Le secteur de la Chimie est aussi central pour le positionnement du Maroc en tant que leader en matière d’énergies vertes et de développement durable.

Grâce à Sa Majesté que Dieu l’Assiste, notre pays est déjà une référence dans les énergies renouvelables. Avec 45% de capacité installée en renouvelables et un objectif 2030 qui sera atteint dès 2027, notre pays a su profiter de ses ressources abondantes en éolien et en solaire.

Le prochain défi est l’hydrogène vert.

Et nous ne parlons pas d’un avenir lointain. Nous sommes l’un des pays les plus prometteurs au monde en termes de production de cette énergie et nous avons la capacité de produire 4% de la demande mondiale dès 2030.

Les possibilités qu’offre cette énergie pour répondre aux défis du transport maritime et aérien ainsi qu’à l’industrie lourde attirent naturellement des investissements de partout dans le monde qui se comptent en dizaines de milliards de dollars. Notre secteur de la chimie devra accompagner notre montée en puissance sur

l’hydrogène vert, que ce soit en fournissant les outils nécessaires à sa production ou en le transformant en aval de la chaine de valeur.

Par ailleurs, selon Alj, le Maroc continue à développer l’écosystème des batteries, qui a déjà attiré des investissements massifs de dizaines de milliards de dhs, et pour lequel le secteur de la Chimie est producteur de composants essentiels. En développant cet écosystème, il la capacité de fournir au monde, et en particulier à l’Europe, la solution à la mobilité durable.

En réussissant ces défis, le secteur de la Chimie pourrait radicalement changer le positionnement de notre pays dans le monde. Le développement de l’hydrogène vert pourrait nous faire intégrer le cercle très fermé des exportateurs nets d’énergie. Les implications géopolitiques de cette nouvelle donne seraient profondes.

Par ailleurs, les exportations et les IDE, qui sont déjà à un niveau exceptionnel avec près de 45 milliards en 2024, ne peuvent que se développer avec ces perspectives. Attirer plus d’investissements étrangers et améliorer nos exportations pourrait nous permettre d’accélérer la convertibilité du dirham ce qui a aussi des implications fortes.

L’industrie chimique marocaine est à un tournant. Elle détient, sans doute plus que les autres secteurs industriels, les clés d’une nouvelle souveraineté industrielle et énergétique pour le Maroc.

Elle est l’interface entre les ressources de notre pays et les solutions concrètes aux défis industriels, économiques et énergétiques.

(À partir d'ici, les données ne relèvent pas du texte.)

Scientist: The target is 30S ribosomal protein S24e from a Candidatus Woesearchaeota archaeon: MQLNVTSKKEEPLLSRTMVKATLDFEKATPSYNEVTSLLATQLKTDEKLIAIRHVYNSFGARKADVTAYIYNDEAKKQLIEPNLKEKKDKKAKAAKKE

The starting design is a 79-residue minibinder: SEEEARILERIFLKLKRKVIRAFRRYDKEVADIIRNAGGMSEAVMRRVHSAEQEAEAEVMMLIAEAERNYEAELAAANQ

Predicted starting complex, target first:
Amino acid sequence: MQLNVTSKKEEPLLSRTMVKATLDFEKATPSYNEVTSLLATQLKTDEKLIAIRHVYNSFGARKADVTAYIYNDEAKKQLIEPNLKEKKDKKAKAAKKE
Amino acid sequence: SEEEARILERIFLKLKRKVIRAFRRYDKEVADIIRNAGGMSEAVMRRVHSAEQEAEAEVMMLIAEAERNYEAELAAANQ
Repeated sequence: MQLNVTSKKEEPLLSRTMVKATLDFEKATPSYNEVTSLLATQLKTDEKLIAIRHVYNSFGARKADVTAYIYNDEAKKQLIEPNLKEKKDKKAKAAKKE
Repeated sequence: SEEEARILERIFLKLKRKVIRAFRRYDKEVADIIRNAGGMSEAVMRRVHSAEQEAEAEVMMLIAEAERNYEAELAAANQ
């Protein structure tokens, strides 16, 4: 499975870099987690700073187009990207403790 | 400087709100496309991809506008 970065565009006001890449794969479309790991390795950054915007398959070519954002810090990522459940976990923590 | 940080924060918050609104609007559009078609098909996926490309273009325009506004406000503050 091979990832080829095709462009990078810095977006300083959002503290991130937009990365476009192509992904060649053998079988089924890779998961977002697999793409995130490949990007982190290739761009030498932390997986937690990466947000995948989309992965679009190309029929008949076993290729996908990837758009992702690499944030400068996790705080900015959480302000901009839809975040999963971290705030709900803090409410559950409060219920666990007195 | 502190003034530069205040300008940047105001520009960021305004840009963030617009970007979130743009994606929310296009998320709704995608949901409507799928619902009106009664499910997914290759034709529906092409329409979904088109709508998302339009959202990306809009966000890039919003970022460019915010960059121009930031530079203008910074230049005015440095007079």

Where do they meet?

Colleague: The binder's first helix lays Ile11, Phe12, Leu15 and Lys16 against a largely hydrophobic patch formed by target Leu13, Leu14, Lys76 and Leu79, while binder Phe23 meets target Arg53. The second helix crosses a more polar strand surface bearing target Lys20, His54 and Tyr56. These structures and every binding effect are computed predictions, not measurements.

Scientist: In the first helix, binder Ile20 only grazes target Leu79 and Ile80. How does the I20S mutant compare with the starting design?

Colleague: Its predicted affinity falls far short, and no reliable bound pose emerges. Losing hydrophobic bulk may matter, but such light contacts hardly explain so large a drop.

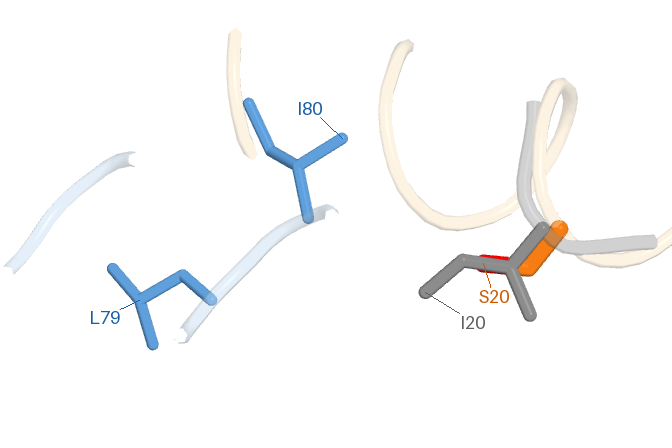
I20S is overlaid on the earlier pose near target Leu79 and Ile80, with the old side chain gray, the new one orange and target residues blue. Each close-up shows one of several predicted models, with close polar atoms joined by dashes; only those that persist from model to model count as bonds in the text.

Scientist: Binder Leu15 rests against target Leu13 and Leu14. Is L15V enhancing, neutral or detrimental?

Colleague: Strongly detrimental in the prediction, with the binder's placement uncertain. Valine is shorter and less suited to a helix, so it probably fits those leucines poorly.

« Je suis persuadé que nous pouvons faire de notre industrie chimique un champion régional de la transition énergétique, un vecteur de souveraineté industrielle, et un levier de prospérité pour les générations futures. Pour cela, nous avons besoin de nous mobiliser et de lever un certain nombre d’obstacles en bonne intelligence avec les pouvoirs publics, comme nous l’avons toujours fait jusqu’à présent », conclut C. Alj.